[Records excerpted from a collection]
┄┄┄┄┄┄┄┄┄┄

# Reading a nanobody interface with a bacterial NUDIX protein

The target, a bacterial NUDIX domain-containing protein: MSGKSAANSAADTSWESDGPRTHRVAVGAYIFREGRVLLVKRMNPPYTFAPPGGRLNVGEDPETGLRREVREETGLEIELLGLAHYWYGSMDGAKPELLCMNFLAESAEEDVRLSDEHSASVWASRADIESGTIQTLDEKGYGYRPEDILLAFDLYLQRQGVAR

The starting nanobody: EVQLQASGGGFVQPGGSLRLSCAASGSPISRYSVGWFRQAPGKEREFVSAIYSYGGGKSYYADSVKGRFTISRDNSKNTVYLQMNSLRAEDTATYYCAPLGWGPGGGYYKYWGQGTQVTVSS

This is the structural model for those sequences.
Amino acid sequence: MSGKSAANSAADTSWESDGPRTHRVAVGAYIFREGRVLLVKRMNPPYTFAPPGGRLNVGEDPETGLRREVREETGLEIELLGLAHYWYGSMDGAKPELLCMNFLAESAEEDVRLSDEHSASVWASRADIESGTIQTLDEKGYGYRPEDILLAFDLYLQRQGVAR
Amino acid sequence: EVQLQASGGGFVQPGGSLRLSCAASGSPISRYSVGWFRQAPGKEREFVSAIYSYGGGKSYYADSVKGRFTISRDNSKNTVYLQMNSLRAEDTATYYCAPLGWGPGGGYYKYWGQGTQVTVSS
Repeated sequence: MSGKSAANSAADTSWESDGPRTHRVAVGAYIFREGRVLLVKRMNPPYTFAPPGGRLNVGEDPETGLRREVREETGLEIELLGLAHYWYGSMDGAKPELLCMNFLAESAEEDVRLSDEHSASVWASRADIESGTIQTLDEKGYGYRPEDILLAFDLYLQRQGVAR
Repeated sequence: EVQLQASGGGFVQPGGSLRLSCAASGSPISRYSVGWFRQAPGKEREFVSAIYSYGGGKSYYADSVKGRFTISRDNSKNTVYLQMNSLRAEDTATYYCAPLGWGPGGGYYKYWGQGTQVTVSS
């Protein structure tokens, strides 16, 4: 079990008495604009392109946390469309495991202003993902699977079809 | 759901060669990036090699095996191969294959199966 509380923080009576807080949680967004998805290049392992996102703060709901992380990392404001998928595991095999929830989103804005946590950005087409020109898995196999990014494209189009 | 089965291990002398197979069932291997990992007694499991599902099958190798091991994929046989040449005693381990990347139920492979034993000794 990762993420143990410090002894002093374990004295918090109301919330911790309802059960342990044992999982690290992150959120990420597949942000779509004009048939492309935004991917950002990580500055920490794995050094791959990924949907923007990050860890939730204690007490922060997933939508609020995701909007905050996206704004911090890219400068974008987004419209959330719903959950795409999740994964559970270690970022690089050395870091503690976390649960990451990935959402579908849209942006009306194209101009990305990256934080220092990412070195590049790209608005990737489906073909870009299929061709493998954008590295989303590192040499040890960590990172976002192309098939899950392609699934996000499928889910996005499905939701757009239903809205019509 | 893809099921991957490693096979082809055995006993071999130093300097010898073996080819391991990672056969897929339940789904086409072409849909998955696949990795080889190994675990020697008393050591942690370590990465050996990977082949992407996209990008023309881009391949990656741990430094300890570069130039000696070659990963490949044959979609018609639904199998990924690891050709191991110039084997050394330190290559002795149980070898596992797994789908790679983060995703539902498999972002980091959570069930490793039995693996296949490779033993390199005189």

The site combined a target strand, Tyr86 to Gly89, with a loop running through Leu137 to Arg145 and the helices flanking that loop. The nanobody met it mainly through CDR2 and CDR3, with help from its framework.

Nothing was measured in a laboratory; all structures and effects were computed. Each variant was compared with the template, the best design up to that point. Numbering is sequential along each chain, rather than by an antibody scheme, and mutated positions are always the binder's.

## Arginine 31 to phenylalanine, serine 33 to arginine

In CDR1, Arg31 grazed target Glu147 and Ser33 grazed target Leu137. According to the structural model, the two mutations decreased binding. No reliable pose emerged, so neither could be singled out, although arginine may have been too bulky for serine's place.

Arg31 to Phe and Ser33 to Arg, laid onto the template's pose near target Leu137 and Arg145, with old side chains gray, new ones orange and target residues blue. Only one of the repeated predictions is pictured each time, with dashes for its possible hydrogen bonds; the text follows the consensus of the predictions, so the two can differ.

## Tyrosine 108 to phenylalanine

┄┄┄┄┄┄┄┄┄┄

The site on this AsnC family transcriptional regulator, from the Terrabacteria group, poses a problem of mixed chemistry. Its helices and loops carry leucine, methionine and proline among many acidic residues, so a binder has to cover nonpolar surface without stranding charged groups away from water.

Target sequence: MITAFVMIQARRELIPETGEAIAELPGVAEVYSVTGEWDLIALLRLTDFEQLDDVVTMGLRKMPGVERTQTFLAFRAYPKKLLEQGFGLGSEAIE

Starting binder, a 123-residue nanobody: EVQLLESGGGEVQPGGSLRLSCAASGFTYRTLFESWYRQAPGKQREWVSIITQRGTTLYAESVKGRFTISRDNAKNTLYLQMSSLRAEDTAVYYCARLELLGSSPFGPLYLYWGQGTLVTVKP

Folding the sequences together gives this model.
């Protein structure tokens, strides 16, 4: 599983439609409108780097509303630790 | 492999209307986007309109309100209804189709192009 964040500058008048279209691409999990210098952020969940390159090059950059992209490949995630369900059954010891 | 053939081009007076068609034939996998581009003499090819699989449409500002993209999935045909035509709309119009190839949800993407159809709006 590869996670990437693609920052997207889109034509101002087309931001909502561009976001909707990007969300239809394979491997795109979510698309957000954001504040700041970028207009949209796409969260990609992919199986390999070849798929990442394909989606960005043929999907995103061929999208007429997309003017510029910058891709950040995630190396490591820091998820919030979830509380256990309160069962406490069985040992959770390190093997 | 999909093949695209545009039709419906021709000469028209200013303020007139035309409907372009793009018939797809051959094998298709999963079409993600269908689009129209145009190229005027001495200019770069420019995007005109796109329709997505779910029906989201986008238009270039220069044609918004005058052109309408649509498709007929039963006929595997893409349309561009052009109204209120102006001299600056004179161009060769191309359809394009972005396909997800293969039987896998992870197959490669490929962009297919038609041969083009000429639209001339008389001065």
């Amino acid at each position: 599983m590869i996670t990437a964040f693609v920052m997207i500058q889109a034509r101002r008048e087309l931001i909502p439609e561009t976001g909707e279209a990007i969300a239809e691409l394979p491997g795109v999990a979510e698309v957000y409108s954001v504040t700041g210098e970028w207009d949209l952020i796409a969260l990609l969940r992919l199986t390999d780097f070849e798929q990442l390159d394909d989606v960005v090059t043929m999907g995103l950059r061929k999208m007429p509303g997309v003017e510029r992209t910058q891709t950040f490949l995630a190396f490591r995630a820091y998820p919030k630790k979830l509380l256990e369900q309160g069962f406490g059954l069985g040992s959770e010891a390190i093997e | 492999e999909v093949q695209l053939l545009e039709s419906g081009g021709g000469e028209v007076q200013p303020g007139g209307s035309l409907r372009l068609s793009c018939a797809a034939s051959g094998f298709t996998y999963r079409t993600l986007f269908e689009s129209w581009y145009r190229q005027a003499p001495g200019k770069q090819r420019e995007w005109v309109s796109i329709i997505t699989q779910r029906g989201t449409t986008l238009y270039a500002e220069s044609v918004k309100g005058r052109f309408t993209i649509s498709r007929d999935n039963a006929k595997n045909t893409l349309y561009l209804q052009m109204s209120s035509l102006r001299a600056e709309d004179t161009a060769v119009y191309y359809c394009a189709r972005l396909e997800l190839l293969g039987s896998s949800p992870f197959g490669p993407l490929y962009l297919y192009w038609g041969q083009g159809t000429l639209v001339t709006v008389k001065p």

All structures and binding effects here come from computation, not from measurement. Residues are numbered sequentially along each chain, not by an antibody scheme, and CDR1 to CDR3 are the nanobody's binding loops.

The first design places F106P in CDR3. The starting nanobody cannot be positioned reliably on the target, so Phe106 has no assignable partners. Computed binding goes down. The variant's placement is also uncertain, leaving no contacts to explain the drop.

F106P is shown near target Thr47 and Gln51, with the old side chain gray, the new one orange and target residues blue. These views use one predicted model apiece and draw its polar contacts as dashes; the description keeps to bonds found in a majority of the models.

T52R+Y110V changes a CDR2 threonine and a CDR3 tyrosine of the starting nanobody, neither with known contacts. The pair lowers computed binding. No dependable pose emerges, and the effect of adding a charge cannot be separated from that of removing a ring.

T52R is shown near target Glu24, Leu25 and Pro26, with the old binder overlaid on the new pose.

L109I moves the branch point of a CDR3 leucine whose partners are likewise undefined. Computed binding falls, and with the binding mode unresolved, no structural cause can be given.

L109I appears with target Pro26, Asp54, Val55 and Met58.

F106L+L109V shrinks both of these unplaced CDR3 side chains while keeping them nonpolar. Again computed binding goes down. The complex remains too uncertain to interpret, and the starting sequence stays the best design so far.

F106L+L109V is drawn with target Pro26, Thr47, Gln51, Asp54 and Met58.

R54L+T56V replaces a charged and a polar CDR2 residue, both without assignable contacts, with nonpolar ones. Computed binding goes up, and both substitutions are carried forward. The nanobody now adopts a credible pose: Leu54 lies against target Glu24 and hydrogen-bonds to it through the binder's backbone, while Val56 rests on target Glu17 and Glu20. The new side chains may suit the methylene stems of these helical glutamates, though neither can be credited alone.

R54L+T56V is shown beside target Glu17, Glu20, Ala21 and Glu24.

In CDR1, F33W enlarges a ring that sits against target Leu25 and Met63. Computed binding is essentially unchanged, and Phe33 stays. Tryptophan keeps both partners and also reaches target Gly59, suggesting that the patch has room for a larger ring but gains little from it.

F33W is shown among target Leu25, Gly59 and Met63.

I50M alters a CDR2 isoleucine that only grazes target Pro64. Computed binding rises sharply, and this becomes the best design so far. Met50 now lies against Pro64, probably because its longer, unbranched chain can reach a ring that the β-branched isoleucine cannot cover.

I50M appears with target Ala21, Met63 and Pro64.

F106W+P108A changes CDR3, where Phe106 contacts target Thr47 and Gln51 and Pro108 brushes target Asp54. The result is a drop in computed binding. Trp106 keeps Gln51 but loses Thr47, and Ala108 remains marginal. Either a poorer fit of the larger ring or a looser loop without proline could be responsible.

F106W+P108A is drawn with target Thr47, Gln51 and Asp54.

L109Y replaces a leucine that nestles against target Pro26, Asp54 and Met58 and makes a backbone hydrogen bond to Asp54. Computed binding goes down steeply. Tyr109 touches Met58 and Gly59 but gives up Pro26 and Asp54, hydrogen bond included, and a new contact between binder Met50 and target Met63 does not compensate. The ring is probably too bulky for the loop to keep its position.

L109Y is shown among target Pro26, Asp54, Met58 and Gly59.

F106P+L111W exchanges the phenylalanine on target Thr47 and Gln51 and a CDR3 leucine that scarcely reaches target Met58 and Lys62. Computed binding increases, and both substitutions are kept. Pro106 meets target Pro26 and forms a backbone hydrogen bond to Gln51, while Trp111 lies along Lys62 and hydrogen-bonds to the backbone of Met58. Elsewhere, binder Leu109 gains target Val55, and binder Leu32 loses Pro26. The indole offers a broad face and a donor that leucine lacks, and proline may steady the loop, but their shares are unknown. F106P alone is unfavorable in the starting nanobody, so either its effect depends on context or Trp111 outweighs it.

┄┄┄┄┄┄┄┄┄┄

» Task brief
Work through the records line by line and tally those holding "effects". Reply with the number alone.

» Solution to this task
2